Activity ▸ Your task is to restate word for word the line containing "What follows from" and each line that follows it in the listing, and only those.

Provided records ▸

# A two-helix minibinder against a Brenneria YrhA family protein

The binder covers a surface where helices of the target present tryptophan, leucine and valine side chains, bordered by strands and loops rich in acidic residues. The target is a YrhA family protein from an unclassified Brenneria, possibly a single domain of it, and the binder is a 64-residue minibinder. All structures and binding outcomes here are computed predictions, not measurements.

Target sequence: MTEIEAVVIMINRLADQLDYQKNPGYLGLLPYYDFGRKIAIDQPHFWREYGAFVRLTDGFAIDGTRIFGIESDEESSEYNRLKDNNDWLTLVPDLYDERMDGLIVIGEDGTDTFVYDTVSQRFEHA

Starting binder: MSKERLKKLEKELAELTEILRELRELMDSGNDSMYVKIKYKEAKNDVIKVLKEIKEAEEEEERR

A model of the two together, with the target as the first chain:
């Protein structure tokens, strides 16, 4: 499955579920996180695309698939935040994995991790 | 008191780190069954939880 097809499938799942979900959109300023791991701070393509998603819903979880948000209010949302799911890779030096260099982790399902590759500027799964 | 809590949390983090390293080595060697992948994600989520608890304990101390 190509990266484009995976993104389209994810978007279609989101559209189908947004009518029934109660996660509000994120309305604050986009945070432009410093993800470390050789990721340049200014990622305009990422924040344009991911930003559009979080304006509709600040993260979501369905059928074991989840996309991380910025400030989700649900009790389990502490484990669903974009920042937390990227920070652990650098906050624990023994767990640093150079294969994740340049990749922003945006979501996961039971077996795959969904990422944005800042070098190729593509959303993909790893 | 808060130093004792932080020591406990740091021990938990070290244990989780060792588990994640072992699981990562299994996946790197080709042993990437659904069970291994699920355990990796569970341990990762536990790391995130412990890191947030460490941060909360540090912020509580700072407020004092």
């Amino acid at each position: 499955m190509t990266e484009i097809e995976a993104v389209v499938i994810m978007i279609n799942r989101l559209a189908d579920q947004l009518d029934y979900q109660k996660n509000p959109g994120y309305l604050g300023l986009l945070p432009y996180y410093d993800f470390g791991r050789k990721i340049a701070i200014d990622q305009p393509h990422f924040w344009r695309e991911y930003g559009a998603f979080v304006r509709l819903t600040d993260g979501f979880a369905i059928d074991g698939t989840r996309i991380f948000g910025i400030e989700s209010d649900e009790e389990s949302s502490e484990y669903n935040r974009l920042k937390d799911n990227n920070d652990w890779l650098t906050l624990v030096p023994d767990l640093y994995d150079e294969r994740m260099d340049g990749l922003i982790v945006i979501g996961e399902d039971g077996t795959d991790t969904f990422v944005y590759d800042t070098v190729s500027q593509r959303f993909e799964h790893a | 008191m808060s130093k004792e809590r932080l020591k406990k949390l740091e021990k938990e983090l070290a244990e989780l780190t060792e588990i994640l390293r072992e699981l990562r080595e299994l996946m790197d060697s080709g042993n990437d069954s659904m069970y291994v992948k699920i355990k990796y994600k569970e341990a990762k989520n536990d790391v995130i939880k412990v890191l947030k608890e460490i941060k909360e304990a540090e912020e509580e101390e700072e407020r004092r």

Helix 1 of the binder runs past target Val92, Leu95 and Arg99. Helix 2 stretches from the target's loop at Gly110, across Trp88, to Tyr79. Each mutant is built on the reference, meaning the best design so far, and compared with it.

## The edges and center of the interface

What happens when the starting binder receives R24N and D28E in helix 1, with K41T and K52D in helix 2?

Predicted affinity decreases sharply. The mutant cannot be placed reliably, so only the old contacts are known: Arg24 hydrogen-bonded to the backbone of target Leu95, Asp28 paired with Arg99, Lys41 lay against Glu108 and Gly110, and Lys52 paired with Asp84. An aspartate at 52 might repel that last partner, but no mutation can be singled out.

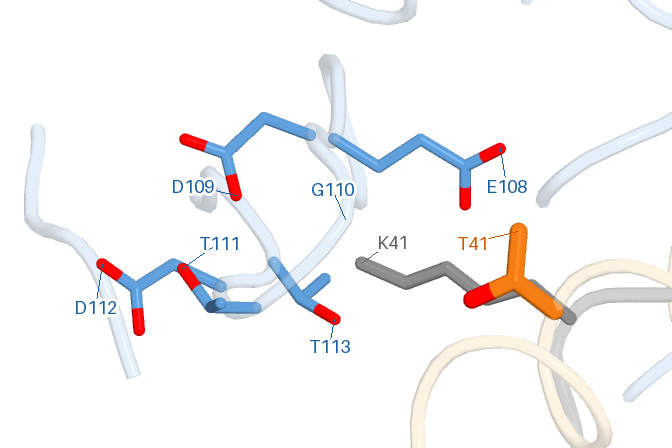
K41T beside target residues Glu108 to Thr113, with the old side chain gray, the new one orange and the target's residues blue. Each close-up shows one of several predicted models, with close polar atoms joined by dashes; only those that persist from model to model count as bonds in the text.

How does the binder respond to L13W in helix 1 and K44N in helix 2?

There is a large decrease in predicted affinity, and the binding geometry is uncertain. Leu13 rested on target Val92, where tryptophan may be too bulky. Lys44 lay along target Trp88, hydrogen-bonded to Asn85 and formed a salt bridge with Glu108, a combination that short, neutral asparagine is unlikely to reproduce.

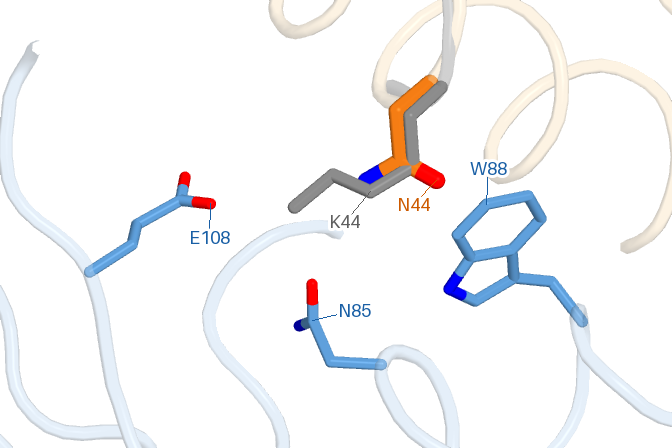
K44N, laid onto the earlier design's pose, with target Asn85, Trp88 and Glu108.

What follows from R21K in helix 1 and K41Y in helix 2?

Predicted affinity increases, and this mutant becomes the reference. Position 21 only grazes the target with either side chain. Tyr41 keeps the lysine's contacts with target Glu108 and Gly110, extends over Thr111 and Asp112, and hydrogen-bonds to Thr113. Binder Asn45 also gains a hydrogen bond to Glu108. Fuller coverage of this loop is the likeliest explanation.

Exercise result ▸
What follows from R21K in helix 1 and K41Y in helix 2?

Predicted affinity increases, and this mutant becomes the reference. Position 21 only grazes the target with either side chain. Tyr41 keeps the lysine's contacts with target Glu108 and Gly110, extends over Thr111 and Asp112, and hydrogen-bonds to Thr113. Binder Asn45 also gains a hydrogen bond to Glu108. Fuller coverage of this loop is the likeliest explanation.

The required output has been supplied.